Cognitive dysfunctions induced by scopolamine are reduced by systemic or intrahippocampal mineralocorticoid receptor blockade.

Central cholinergic blockade with scopolamine (SCOP) produces profound cognitive impairments in human and animal subjects. We hypothesized that cognitive deficits induced by cholinergic blockade originate partly from its ability to enhance reactivity to the environment, an effect that would be ameliorated by prior mineralocorticoid receptor (MR) blockade, because MR antagonists reduce reactivity to novelty. In the present study, we investigated whether or not systemic or intrahippocampal infusions of the MR antagonist spironolactone (SPIRO) would affect SCOP-induced cognitive impairments in a water maze task. Adult male Lister hooded rats (350-450 g) served as subjects.
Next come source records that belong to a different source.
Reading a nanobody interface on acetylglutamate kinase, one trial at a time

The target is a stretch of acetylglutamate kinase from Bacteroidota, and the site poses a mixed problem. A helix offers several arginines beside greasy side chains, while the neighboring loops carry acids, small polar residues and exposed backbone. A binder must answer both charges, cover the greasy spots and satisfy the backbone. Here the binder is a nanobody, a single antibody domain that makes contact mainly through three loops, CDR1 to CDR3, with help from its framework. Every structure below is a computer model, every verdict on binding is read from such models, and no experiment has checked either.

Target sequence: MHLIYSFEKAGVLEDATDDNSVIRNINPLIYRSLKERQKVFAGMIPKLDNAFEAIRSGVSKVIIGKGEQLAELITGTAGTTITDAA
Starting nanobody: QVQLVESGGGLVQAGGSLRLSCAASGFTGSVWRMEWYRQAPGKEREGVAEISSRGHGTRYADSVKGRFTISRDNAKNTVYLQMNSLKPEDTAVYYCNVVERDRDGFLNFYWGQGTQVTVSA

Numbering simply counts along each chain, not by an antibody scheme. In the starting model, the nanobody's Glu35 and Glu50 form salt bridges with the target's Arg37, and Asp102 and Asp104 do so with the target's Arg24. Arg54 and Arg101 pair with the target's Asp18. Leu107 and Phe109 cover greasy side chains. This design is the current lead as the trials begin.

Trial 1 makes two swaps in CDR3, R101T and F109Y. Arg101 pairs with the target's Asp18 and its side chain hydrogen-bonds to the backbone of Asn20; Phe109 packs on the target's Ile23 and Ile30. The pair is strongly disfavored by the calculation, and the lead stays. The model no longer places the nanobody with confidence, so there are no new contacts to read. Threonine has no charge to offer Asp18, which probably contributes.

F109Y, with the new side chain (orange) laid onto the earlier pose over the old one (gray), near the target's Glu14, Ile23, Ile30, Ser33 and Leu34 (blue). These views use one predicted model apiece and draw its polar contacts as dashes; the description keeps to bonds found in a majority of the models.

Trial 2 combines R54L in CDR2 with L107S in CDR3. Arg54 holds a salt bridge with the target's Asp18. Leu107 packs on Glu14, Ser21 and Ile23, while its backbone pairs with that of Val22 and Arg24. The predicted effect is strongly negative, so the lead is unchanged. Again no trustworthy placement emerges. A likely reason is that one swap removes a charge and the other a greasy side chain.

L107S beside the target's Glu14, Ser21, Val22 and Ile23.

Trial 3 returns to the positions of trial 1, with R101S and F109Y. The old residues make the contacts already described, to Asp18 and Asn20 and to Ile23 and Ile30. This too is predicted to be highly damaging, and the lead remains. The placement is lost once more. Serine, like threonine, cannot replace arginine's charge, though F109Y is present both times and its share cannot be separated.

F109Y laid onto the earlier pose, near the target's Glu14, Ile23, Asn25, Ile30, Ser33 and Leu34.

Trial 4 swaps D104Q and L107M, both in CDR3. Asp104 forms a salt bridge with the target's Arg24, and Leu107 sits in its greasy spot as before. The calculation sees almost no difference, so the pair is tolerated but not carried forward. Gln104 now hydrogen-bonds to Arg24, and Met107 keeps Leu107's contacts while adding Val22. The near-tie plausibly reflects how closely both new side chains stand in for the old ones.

In Experiment 1, rats were administered SPIRO (0 or 100 mg/kg i.p.) followed 10 min later by SCOP (0, 0.5, or 2.0 mg/kg i.p.; n = 10/group). In Experiment 2, groups of rats implanted with hippocampal cannulae received central infusions of SPIRO (50 ng/microliter; 3 microliters in total) 10 min prior to SCOP injection (2.0 mg/kg i.p.; n = 6/group). Behavioural testing started 15 min after SCOP administration and consisted of a simple water maze task in which animals were required to locate a submerged platform using spatial cues. The testing regime consisted of two phases: a) acquisition, and b) retention, 24 h later. Peripheral, but not central, injections of SPIRO enhanced water maze performance during acquisition in SCOP-treated rats, as shown by shorter latencies and shorter distances travelled to locate the hidden platform. Both peripheral and central SPIRO administration reduced the long-term retention deficits in performance in the SCOP-treated animals. These data are in general agreement with a growing body of research suggesting that corticosteroid hormones interact with central cholinergic systems to affect both physiological and behavioural responses. MR blockade may reduce an animal's reactivity to the environment and enable it to selectively filter out extraneous stimuli that it would otherwise react to, thus impairing performance.